_Supplied records_
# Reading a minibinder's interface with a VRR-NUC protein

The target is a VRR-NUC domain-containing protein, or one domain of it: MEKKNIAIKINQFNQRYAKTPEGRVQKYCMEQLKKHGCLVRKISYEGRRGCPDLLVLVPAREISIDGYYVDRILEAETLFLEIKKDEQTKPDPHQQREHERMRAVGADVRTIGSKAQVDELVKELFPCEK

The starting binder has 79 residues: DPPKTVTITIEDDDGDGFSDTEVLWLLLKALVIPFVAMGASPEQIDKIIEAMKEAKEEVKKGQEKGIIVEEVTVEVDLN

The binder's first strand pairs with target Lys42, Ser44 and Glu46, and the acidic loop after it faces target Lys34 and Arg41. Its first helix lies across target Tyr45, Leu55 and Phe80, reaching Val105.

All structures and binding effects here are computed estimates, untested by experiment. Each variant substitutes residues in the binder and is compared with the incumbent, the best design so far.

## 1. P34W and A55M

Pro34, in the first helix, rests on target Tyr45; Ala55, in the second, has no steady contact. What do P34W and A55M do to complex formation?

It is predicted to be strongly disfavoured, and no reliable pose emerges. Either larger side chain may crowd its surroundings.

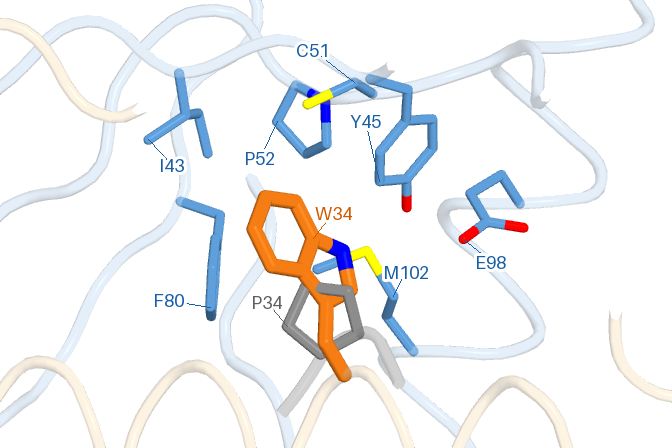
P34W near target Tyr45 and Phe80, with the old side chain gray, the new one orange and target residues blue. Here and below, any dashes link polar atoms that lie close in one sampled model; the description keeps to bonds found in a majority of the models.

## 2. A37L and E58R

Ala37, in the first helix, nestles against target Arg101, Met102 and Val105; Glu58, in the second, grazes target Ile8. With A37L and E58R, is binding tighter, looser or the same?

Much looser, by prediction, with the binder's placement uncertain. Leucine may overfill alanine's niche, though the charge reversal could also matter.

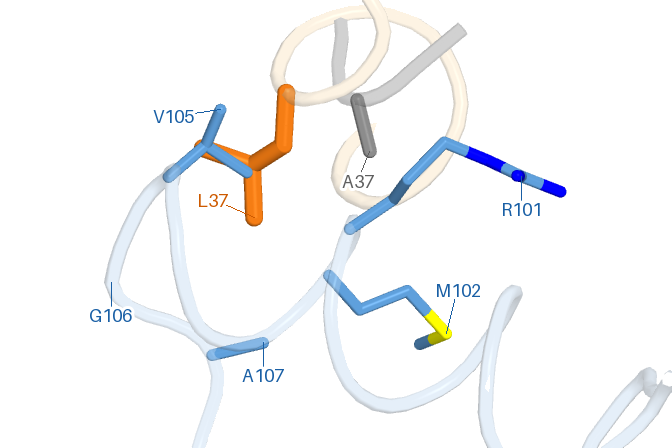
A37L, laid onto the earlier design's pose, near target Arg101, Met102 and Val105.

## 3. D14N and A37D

_Task prompt_
Please repeat the records above exactly, leaving every picture out.

_Answer section_
# Reading a minibinder's interface with a VRR-NUC protein

The target is a VRR-NUC domain-containing protein, or one domain of it: MEKKNIAIKINQFNQRYAKTPEGRVQKYCMEQLKKHGCLVRKISYEGRRGCPDLLVLVPAREISIDGYYVDRILEAETLFLEIKKDEQTKPDPHQQREHERMRAVGADVRTIGSKAQVDELVKELFPCEK

The starting binder has 79 residues: DPPKTVTITIEDDDGDGFSDTEVLWLLLKALVIPFVAMGASPEQIDKIIEAMKEAKEEVKKGQEKGIIVEEVTVEVDLN

The binder's first strand pairs with target Lys42, Ser44 and Glu46, and the acidic loop after it faces target Lys34 and Arg41. Its first helix lies across target Tyr45, Leu55 and Phe80, reaching Val105.

All structures and binding effects here are computed estimates, untested by experiment. Each variant substitutes residues in the binder and is compared with the incumbent, the best design so far.

## 1. P34W and A55M

Pro34, in the first helix, rests on target Tyr45; Ala55, in the second, has no steady contact. What do P34W and A55M do to complex formation?

It is predicted to be strongly disfavoured, and no reliable pose emerges. Either larger side chain may crowd its surroundings.

P34W near target Tyr45 and Phe80, with the old side chain gray, the new one orange and target residues blue. Here and below, any dashes link polar atoms that lie close in one sampled model; the description keeps to bonds found in a majority of the models.

## 2. A37L and E58R

Ala37, in the first helix, nestles against target Arg101, Met102 and Val105; Glu58, in the second, grazes target Ile8. With A37L and E58R, is binding tighter, looser or the same?

Much looser, by prediction, with the binder's placement uncertain. Leucine may overfill alanine's niche, though the charge reversal could also matter.

A37L, laid onto the earlier design's pose, near target Arg101, Met102 and Val105.

## 3. D14N and A37D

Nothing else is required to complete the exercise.